Friday, April 22, 2011

Vote for winners in sharp suits, not the wishy-washy alternative | Simon Burnton

It used to be that sartorial elegance was the mark of a successful manager, so let's hope British sport doesn't go the way British politics appears to be heading

Politicians have never been known for their trendsetting. A desperate desire to be associated with anything that is currently successful or has recently been yes, a genuine sense of what is about to become successful no. Although having said that it hasn't escaped my attention that the first lady of modern popular culture, Lady Gaga, appeared in a see-through leopard?print catsuit last month, only eight and a half years after Theresa May's similarly decorated if thankfully less transparent sartorial selection at the 2002 Conservative Party Conference, so maybe this really is changing.

Generally our leaders seem to spend most of their time following. For instance, on the very weekend that two of the four FA Cup semi-final managers ? not exactly accustomed to the role of trendsetters themselves ? turned up to their Wembley showpieces in trainers, and with not a single one of them having gone to the minor effort of wearing a floral buttonhole, the prime minister decided to dress down for his own trip to watch a high-profile match being played out in one of London's great cathedrals.

David Cameron's decision proved enormously unpopular, with one newspaper quite reasonably citing it as evidence of "idleness [and] contempt for tradition". He has since changed his mind, and will wear a morning suit after all for next week's royal wedding, a change of heart that one can only hope will have some kind of reciprocal influence on Stoke City's Tony Pulis, who masterminded his team's thrilling thumping of Bolton Wanderers last Sunday in a pair of tracksuit bottoms, come Cup final day.

If not, here's a statistical incentive for the permanently becapped tactician: only three managers in the entire history of the FA Cup (or at least as far back as I can reasonably be expected to check, which is 40 years) have lifted the trophy without a suit on. And of those one (Kenny Dalglish in 1986) had the very decent excuse of having named himself in Liverpool's starting XI, and another (Alex Ferguson in 1990) must have had his at the dry cleaners, having worn it during Manchester United's first attempt to beat Crystal Palace a few days earlier (the third was Sunderland's Bob Stokoe in 1973, though he at least wore smart leather shoes with his gaudy red tracksuit, and graciously hid both with a blanket for most of the match).

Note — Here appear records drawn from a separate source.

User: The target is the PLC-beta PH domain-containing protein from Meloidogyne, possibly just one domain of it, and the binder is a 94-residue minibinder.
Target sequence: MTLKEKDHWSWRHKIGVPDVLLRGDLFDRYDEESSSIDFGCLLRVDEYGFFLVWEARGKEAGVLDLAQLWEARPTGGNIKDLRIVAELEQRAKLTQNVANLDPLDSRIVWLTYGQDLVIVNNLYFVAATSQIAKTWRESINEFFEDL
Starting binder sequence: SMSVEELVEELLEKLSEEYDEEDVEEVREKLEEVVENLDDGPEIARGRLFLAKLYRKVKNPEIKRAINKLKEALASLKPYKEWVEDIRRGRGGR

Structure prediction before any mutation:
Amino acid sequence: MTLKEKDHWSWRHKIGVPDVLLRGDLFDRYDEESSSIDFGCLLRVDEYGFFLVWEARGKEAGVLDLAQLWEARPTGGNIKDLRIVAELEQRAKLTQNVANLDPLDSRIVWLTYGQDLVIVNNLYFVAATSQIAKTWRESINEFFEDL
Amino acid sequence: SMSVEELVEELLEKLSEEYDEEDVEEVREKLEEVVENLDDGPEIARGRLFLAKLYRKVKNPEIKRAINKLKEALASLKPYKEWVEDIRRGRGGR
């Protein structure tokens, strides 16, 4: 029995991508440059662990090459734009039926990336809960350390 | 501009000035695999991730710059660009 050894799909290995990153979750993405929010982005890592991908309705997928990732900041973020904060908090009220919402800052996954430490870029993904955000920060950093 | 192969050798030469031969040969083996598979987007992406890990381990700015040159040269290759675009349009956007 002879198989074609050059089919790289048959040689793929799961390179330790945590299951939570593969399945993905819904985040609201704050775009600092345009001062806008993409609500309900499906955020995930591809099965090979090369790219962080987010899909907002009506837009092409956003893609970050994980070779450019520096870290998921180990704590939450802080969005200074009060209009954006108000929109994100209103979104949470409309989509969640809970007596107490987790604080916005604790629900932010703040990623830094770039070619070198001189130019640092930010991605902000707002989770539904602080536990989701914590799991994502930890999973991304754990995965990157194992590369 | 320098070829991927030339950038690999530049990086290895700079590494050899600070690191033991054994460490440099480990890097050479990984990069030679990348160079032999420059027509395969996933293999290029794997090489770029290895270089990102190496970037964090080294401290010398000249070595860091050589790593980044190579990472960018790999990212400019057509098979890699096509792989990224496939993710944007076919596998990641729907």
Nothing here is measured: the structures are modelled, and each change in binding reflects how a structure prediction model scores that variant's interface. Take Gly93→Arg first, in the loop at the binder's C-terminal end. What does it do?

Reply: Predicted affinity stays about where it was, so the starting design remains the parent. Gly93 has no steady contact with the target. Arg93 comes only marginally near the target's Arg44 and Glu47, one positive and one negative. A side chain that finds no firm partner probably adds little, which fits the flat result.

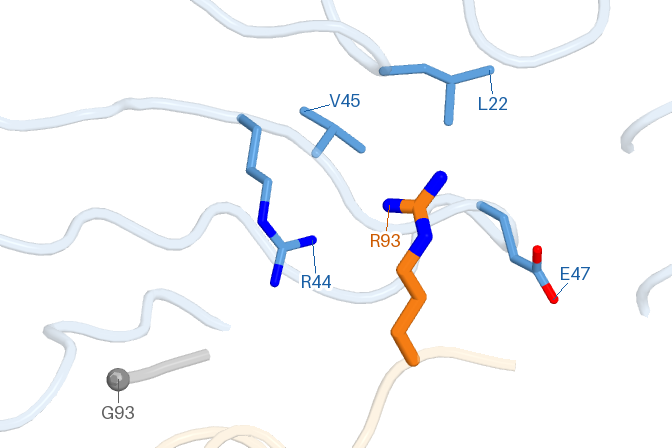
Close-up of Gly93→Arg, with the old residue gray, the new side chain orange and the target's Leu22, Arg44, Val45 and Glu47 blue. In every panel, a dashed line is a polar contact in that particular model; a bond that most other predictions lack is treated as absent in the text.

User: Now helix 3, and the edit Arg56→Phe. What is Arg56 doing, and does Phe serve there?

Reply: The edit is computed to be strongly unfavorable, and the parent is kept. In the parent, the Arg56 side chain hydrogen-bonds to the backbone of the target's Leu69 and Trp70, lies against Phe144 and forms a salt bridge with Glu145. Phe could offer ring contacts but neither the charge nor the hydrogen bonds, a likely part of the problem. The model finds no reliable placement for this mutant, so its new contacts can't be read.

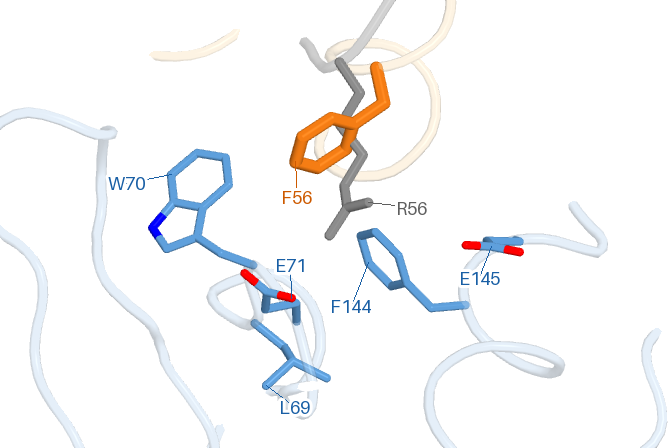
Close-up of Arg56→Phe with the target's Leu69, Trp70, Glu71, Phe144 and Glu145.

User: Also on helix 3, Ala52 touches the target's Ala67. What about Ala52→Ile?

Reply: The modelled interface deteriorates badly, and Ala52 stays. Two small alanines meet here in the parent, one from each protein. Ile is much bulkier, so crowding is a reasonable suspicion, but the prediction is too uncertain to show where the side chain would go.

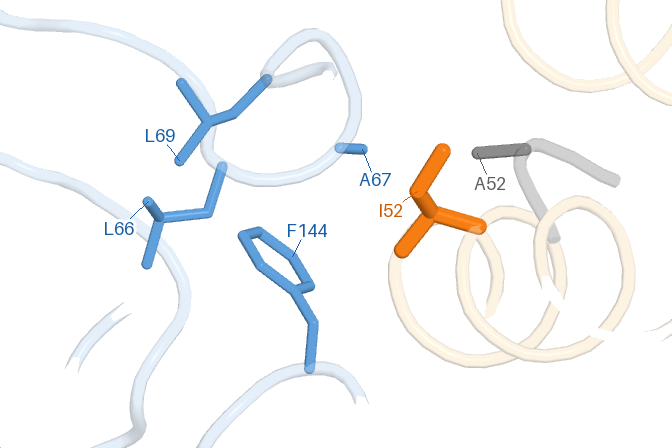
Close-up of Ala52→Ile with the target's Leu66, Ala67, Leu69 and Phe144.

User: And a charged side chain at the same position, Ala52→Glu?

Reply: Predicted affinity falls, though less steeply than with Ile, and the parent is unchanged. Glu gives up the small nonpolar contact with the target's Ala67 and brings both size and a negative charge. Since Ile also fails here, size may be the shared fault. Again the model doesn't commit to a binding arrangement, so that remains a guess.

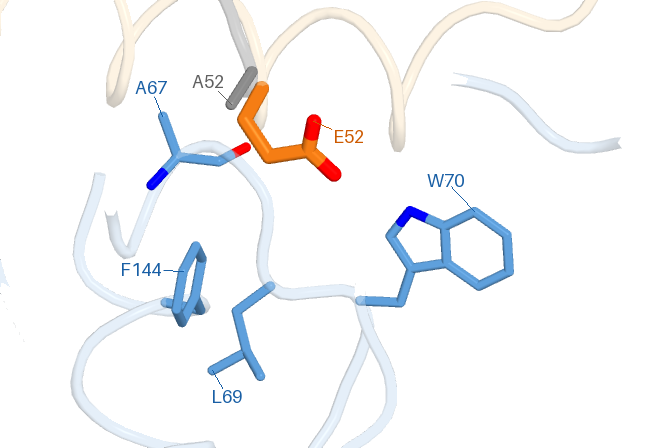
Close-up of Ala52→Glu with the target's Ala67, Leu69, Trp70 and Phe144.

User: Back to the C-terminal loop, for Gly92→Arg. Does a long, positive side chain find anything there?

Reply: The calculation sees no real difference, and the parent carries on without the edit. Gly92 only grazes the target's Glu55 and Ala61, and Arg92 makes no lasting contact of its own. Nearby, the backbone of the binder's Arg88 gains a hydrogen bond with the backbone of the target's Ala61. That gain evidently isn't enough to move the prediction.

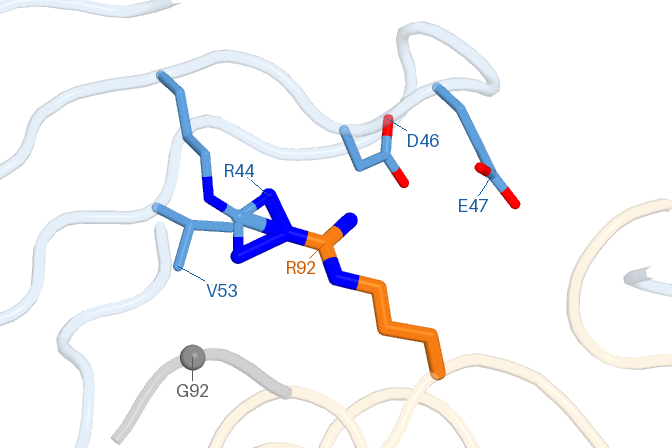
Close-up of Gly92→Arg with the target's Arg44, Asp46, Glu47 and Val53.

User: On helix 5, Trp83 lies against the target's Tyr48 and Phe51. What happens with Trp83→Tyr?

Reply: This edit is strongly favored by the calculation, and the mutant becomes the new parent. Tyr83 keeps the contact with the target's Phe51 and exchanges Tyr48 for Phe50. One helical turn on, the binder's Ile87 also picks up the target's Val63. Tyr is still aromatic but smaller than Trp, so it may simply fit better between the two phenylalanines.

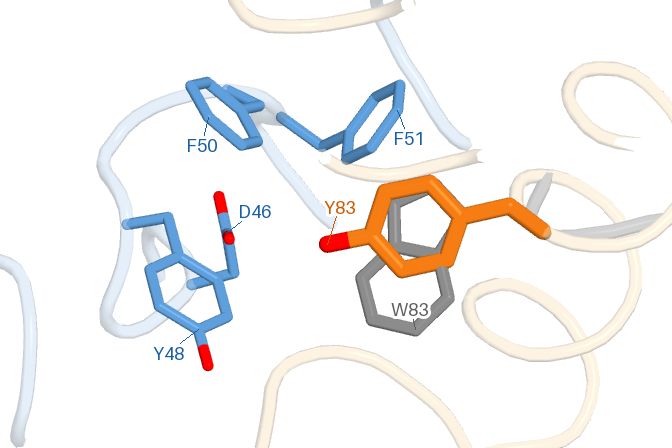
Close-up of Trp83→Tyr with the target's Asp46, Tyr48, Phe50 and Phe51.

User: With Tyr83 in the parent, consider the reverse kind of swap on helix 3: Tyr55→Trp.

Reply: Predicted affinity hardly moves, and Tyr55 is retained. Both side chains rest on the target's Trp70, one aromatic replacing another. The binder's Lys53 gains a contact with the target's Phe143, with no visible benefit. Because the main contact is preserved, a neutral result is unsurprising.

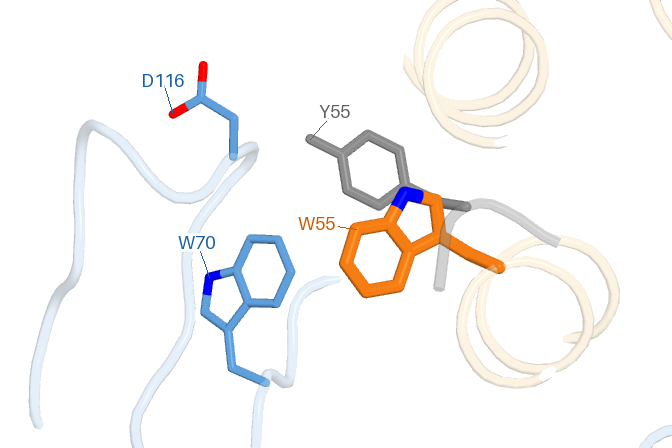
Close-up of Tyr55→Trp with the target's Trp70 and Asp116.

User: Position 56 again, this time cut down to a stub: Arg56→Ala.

But politicians have something that most other cultural figures don't: the ability to change the law to force us to do stuff. Thus political decisions often have quite far-reaching ramifications, as anyone who thinks it might be nice if rather than having to buy books we were able to borrow them just for as long as it takes us to read them is currently discovering. And, while I've always been in favour of pretty much any electoral system that isn't the one we've got, I have started to worry about what kind of message a yes vote in the imminent referendum on electoral reform would send to the world of sport.

Such an outcome would surely be hard for sport to ignore. Indeed the fact that it is being considered ought to have provoked a fair degree of upset. Because it would suggest that the British people have a different definition of winning these days than the one we've all become accustomed to. It would suggest, in short, that the simple act of coming first is no longer enough for us.

The importance of finishing first is sport's one universal truth, but it now looks somewhat over-reliant on the idea. It is often said about sport, albeit not by anyone particularly successful, that it is not the winning but the taking part that counts ? and in politics this might soon be literally true: rather than the winner being the person who gets the most votes, soon whoever manages to take the biggest part of other people's votes could taste triumph instead.

It looks likely that Manchester United will wrap up a record 19th league title soon after the referendum, but it may cut short their celebrations when they realise that every one of those triumphs has been claimed under the now discredited system of awarding the trophy to the team that do best. And it may be a setback for whoever is first past the post in the big races at next year's Olympics if events held in this country can no longer be decided by such simplistic means, and as a result they end up finishing well behind someone who just finished well behind them.

If recent opinion polls are to be believed this is all likely to be moot. I wouldn't wish us to be damned forever with our current electoral system, but for sporting reasons alone it may not be altogether a bad thing if its suggested alternative goes the way of Theresa May's leopard-print stilettos.